Mary Ellen Mangold is the supervisor of the State Education Department's Employer/Employee Relations Unit, and specializes in supervising 3020-a hearings. She worked with the district throughout this case, and describes it as an "unusually long" one.

"There's a lot of reasons why it took as long as it did," said Mangold. "The law is in place, but it has a lot to do with attorneys, cancellations and postponements. The parties filed their briefs late, and then both filed response briefs a couple of months after the hearings ended."

School district attorney Hank Sobota said he filed a number of complaints with the State Department of Education about the length of time it was taking to move the process along.

"On November 8, 2000, when I filed one complaint, we were having 2.6 average hearing days per month. On April 12, 2001, I filed another report, and by then we were only having 1.5 hearing days per month. If the state is going to have a procedure under a statute requiring consecutive days, the state ought to get more hearing officers to adhere to the statutory timetable."

"At one point, towards the end, two months passed between hearing days," Sobota said.

The school can appeal the decision on limited grounds, but such appeals are very difficult to win, Sobota said.

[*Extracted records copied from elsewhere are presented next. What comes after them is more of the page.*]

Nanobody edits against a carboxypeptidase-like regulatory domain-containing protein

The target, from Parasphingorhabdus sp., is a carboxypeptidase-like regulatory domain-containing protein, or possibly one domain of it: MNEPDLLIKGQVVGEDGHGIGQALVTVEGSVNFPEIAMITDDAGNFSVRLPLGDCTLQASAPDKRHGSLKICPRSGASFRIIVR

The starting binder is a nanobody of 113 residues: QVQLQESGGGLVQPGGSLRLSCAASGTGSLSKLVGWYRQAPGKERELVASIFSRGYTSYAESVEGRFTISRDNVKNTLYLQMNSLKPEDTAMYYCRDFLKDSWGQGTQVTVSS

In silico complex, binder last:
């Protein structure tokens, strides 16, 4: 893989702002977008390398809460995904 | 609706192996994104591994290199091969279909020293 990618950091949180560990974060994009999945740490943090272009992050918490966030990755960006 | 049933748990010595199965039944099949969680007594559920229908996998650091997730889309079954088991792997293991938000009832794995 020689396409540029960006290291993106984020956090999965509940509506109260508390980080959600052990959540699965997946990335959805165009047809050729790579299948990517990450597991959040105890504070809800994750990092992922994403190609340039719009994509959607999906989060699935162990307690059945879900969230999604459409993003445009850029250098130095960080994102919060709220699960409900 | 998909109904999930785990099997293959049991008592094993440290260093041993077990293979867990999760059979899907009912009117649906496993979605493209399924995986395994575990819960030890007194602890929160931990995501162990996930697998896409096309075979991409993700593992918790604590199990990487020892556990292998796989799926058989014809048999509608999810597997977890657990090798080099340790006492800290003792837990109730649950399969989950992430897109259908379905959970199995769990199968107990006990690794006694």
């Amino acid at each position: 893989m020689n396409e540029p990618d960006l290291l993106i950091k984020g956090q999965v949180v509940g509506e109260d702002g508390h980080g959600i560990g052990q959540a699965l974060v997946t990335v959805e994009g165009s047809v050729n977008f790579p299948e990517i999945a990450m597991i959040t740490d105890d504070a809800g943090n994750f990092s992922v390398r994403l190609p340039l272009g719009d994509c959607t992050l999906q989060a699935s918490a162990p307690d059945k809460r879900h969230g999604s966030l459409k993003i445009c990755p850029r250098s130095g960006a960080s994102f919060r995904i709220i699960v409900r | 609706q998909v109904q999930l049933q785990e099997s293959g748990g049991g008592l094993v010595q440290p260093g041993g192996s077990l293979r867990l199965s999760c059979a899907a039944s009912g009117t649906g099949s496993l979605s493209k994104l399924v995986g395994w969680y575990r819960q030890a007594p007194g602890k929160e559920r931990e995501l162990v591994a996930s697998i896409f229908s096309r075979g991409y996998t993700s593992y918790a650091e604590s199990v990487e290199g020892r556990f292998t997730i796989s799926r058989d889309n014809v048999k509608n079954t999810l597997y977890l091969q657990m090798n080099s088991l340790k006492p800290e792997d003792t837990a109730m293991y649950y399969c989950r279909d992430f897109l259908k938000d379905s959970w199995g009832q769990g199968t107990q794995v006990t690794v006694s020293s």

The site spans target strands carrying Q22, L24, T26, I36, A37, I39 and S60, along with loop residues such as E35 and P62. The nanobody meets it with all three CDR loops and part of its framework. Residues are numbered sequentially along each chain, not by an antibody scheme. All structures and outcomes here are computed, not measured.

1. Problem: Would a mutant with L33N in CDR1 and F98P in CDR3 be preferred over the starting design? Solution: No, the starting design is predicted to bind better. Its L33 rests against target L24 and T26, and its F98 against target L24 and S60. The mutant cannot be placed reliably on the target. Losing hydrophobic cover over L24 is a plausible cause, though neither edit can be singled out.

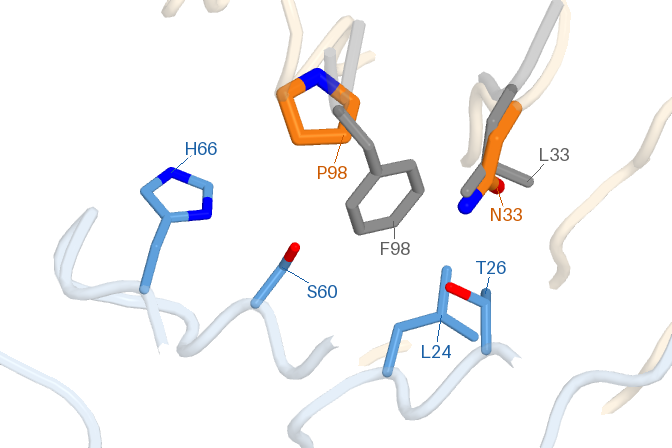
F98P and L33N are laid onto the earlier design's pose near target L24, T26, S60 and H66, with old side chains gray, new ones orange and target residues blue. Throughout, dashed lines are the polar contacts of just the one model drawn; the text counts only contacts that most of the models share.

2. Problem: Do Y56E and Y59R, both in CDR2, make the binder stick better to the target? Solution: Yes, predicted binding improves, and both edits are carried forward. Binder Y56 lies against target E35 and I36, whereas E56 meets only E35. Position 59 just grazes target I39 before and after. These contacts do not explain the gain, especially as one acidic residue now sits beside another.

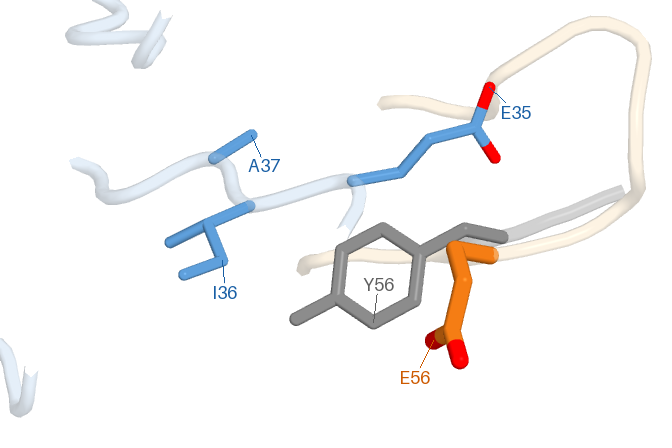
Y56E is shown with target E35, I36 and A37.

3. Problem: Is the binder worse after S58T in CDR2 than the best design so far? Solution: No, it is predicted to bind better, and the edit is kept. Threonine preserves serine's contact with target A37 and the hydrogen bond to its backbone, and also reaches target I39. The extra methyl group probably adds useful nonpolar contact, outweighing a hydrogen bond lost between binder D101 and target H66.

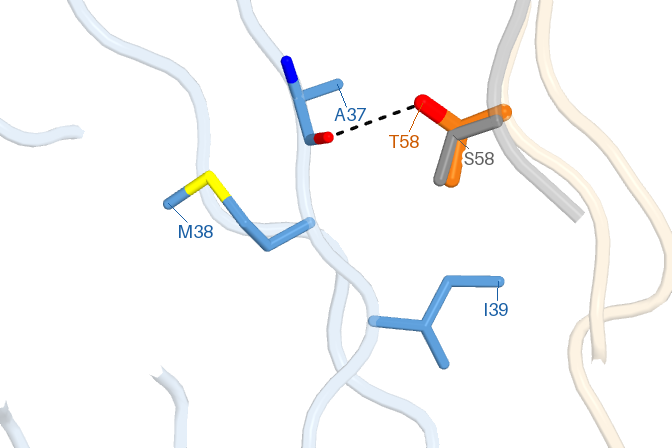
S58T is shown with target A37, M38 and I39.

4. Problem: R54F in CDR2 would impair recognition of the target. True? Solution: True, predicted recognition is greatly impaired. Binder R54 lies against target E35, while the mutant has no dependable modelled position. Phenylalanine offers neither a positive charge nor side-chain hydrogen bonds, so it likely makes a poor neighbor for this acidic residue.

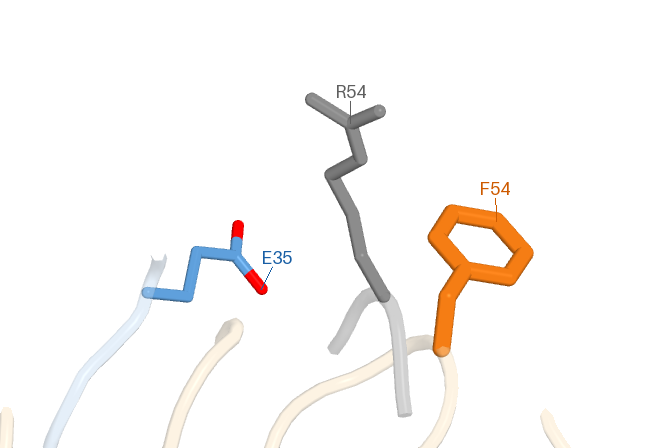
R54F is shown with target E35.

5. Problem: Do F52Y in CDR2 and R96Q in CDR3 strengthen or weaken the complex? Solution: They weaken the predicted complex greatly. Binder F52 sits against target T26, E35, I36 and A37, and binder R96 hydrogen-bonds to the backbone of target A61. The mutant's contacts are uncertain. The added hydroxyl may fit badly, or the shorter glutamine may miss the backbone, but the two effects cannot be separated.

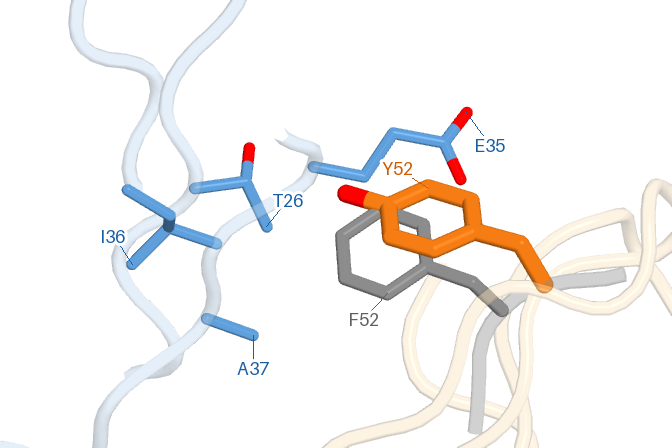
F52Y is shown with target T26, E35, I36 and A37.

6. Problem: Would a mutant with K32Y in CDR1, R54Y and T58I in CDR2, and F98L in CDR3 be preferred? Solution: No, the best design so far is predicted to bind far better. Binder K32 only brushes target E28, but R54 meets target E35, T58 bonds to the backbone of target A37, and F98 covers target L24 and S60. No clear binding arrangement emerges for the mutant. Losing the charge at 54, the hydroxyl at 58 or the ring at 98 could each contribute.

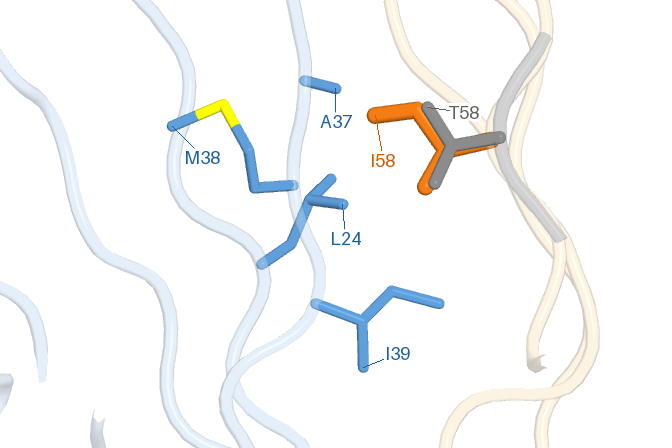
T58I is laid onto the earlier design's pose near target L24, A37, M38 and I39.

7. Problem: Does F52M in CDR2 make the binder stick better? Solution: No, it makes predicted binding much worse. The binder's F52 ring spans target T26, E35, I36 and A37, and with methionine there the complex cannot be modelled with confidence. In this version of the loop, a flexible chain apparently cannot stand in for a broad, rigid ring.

Mangold said the 3020-a disciplinary hearing process was revised in 1994. The major change was that the state commissioner on education was eliminated as an avenue of appeal.

"From what I understand, the 3020-a process has been revamped," said Branigan. "I'd hate to see what it was like before. It's ridiculous. It's unfair. It's time consuming and expensive."

Sobota and Lynn Green, attorneys for the district, planned to meet with the board in executive session Wednesday night to discuss the board's options. They must adhere to the hearing officer's ruling, Sobota said, within fifteen days. In addition to three months suspension without pay, Pearlman will be given continued counseling.

"Section 913 of the State Education Law does authorize a Board of Education to direct any employee to undergo a physical or mental examination as it deems necessary for job performance," Sobota said.

Pearlman's attorney, Louis Patack, said, "I get angry when I hear people say what if he gets depressed again. So what? He's being treated. There's still a terrible prejudice out there against mental illness."

McPhail and district business manager James Collison are in the process of determining the costs incurred by the district during the process.

Patack said he wouldn't be surprised if the school had spent $300,000 on the disciplinary procedure, but McPhail said this number seems inflated. He said that if the school had wanted to settle the matter more expeditiously, a result similar to the eventual compromise ruling could have been agreed to months ago.

"Through the process, there were always offers and counter-offers," Branigan said. "But the offers they made were not acceptable."

Branigan said she encourages members of the community to speak their mind.

Hearing officer Ronald Kowalski in his decision stated that Pearlman "is a 10-year employee of the district with a good work record and has clearly contributed in a positive way to the lives of many of the students. He has no prior discipline. While these proceedings have been long, difficult and at times emotional, there are no grounds for termination and the parties are professionals and can continue to work together.